Required work:
In the records below, find the line that contains "Designer: Predicted strength decreases, and" and the line that contains "Interviewer: S56 only", then retype exactly those two lines and every line between them.

Input data:
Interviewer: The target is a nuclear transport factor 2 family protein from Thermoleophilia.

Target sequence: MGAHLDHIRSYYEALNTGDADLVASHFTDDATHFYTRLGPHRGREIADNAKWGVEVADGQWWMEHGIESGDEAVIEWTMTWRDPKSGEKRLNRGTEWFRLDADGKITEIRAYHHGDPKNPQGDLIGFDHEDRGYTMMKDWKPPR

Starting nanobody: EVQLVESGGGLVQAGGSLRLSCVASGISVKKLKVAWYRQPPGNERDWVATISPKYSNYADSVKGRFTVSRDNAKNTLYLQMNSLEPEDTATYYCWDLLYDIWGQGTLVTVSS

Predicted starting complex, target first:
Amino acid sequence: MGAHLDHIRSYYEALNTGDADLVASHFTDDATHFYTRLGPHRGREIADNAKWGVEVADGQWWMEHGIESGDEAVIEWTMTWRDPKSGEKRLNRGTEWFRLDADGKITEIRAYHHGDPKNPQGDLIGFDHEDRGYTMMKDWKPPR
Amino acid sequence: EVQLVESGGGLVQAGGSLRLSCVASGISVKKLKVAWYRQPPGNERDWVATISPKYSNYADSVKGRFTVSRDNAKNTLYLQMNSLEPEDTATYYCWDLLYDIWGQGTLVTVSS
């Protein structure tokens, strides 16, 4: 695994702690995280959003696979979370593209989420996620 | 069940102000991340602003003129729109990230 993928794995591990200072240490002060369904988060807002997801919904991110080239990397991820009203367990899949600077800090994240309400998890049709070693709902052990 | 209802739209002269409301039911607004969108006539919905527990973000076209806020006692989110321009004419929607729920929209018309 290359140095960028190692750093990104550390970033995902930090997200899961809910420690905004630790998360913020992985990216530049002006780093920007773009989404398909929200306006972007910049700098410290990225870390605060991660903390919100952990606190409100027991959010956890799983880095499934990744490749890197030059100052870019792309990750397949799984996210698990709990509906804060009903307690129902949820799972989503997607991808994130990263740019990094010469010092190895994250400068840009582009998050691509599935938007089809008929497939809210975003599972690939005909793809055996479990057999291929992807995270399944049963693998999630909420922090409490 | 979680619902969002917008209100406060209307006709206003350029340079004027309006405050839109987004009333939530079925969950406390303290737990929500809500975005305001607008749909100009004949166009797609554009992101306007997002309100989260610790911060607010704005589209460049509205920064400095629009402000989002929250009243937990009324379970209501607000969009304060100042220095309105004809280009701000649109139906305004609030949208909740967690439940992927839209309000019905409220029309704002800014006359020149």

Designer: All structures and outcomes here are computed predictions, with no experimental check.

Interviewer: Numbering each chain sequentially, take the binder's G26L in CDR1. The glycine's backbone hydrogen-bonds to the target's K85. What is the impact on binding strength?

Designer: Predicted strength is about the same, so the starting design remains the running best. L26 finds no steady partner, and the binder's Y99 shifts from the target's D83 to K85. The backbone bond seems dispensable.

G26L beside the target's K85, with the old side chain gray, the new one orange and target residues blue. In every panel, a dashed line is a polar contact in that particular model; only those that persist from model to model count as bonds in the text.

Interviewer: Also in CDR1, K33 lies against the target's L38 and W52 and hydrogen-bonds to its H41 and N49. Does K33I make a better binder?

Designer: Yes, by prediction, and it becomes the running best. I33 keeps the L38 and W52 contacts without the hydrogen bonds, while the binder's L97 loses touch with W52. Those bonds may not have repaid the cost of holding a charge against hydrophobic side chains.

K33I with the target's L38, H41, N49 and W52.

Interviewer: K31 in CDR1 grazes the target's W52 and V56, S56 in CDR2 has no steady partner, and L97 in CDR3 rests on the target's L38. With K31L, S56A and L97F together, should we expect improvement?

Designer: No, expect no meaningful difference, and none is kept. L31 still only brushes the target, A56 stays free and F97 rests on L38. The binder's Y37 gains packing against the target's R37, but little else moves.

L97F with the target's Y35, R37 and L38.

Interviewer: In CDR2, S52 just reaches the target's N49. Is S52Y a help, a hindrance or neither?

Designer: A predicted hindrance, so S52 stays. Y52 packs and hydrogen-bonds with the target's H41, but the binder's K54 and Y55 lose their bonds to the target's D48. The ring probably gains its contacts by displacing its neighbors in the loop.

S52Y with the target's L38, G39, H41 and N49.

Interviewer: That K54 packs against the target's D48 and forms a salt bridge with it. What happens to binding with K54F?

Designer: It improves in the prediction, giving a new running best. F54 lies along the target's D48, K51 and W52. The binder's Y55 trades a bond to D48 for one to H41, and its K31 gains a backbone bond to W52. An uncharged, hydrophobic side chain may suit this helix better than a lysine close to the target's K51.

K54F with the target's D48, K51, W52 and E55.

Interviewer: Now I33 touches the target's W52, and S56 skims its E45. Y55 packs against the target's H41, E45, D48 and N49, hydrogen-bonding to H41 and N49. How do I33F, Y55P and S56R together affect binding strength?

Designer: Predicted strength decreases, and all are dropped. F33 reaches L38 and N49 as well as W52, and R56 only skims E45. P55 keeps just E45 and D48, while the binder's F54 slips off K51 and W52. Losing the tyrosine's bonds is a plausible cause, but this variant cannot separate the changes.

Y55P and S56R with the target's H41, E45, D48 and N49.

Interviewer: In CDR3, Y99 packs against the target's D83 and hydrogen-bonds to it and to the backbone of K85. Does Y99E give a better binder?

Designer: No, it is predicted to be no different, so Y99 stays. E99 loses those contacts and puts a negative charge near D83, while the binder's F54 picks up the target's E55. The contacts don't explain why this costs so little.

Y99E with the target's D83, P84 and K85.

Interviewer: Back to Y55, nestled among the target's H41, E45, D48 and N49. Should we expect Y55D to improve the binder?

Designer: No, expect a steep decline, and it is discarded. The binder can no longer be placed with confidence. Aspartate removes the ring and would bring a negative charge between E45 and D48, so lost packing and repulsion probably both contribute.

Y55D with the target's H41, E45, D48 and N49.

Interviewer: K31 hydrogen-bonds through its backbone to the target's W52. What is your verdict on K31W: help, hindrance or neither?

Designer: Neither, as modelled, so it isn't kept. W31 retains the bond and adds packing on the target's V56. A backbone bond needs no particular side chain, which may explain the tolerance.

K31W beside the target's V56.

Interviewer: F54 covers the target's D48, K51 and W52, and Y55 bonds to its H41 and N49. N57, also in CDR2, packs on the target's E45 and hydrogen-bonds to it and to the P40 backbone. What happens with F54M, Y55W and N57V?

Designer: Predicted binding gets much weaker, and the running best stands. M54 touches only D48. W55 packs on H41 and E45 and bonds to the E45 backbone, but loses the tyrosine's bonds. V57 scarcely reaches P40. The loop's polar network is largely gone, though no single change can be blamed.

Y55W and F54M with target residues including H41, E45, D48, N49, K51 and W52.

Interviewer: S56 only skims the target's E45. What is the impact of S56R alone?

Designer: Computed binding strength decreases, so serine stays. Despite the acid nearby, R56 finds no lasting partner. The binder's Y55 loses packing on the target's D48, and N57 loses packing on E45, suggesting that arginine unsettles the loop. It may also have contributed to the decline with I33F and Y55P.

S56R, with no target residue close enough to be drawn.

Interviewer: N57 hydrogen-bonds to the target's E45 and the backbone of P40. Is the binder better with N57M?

Response:
Designer: Predicted strength decreases, and all are dropped. F33 reaches L38 and N49 as well as W52, and R56 only skims E45. P55 keeps just E45 and D48, while the binder's F54 slips off K51 and W52. Losing the tyrosine's bonds is a plausible cause, but this variant cannot separate the changes.

Y55P and S56R with the target's H41, E45, D48 and N49.

Interviewer: In CDR3, Y99 packs against the target's D83 and hydrogen-bonds to it and to the backbone of K85. Does Y99E give a better binder?

Designer: No, it is predicted to be no different, so Y99 stays. E99 loses those contacts and puts a negative charge near D83, while the binder's F54 picks up the target's E55. The contacts don't explain why this costs so little.

Y99E with the target's D83, P84 and K85.

Interviewer: Back to Y55, nestled among the target's H41, E45, D48 and N49. Should we expect Y55D to improve the binder?

Designer: No, expect a steep decline, and it is discarded. The binder can no longer be placed with confidence. Aspartate removes the ring and would bring a negative charge between E45 and D48, so lost packing and repulsion probably both contribute.

Y55D with the target's H41, E45, D48 and N49.

Interviewer: K31 hydrogen-bonds through its backbone to the target's W52. What is your verdict on K31W: help, hindrance or neither?

Designer: Neither, as modelled, so it isn't kept. W31 retains the bond and adds packing on the target's V56. A backbone bond needs no particular side chain, which may explain the tolerance.

K31W beside the target's V56.

Interviewer: F54 covers the target's D48, K51 and W52, and Y55 bonds to its H41 and N49. N57, also in CDR2, packs on the target's E45 and hydrogen-bonds to it and to the P40 backbone. What happens with F54M, Y55W and N57V?

Designer: Predicted binding gets much weaker, and the running best stands. M54 touches only D48. W55 packs on H41 and E45 and bonds to the E45 backbone, but loses the tyrosine's bonds. V57 scarcely reaches P40. The loop's polar network is largely gone, though no single change can be blamed.

Y55W and F54M with target residues including H41, E45, D48, N49, K51 and W52.

Interviewer: S56 only skims the target's E45. What is the impact of S56R alone?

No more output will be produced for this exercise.